→ To do: Search the entries for the string "nanobody" and give the number of lines that hold it, nothing more.
***** Provided material
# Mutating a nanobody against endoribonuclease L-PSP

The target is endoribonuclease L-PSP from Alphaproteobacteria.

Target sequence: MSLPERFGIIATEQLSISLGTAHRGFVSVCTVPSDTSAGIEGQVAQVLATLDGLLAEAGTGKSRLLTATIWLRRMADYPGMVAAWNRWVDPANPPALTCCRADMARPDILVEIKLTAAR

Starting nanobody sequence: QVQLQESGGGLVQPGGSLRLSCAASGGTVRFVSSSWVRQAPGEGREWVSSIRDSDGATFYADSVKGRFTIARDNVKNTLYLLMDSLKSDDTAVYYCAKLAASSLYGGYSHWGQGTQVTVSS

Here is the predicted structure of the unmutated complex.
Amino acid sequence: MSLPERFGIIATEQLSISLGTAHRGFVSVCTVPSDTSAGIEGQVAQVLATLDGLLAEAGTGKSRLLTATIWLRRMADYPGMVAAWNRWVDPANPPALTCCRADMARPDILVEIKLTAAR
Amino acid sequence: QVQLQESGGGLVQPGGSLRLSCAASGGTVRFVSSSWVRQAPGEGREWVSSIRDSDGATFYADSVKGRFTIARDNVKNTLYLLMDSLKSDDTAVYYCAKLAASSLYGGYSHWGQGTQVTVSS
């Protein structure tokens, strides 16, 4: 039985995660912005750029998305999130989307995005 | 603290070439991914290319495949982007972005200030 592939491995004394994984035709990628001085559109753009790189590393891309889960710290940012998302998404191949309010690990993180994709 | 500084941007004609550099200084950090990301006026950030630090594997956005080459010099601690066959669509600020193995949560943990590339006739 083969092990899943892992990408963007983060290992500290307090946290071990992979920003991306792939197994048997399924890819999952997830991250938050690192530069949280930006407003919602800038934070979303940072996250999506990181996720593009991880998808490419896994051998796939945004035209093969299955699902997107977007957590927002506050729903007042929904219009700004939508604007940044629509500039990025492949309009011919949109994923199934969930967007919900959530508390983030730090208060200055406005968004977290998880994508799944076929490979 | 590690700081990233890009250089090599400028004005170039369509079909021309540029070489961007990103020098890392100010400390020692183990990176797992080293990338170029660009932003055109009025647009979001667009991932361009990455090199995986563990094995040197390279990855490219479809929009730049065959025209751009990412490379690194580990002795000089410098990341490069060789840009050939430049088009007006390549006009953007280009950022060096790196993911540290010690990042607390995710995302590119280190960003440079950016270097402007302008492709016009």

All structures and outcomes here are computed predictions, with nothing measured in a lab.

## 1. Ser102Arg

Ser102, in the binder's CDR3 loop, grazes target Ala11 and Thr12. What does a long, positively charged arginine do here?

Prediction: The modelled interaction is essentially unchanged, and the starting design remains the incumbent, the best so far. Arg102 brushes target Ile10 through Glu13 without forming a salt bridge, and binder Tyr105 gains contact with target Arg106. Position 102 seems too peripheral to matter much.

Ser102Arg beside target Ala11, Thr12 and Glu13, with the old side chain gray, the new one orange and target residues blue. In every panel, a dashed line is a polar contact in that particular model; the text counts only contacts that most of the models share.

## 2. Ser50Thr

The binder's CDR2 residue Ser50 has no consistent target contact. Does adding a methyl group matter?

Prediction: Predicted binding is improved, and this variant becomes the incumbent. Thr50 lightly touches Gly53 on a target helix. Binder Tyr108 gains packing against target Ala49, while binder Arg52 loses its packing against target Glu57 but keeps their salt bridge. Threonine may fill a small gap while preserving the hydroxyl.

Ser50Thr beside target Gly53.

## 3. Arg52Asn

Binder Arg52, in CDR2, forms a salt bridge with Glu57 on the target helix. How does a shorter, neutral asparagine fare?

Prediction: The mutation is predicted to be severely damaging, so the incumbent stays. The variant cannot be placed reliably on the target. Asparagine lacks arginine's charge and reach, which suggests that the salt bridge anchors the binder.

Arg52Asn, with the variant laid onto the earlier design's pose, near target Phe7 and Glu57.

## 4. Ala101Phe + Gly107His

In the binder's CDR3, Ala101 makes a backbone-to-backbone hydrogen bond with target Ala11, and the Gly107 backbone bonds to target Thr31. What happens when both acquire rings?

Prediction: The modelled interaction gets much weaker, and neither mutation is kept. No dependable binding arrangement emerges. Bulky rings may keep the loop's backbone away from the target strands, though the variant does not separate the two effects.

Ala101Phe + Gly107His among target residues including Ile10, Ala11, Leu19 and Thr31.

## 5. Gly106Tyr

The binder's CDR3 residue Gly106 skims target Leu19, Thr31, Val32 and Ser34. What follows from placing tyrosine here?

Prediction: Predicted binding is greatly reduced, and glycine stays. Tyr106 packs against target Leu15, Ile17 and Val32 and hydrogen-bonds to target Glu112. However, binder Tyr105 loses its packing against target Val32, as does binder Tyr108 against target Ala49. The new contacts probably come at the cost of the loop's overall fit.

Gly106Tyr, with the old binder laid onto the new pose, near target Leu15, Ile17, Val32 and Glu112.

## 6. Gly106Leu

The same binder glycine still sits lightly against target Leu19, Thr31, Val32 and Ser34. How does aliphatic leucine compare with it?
**********
→ Result of this exercise: 2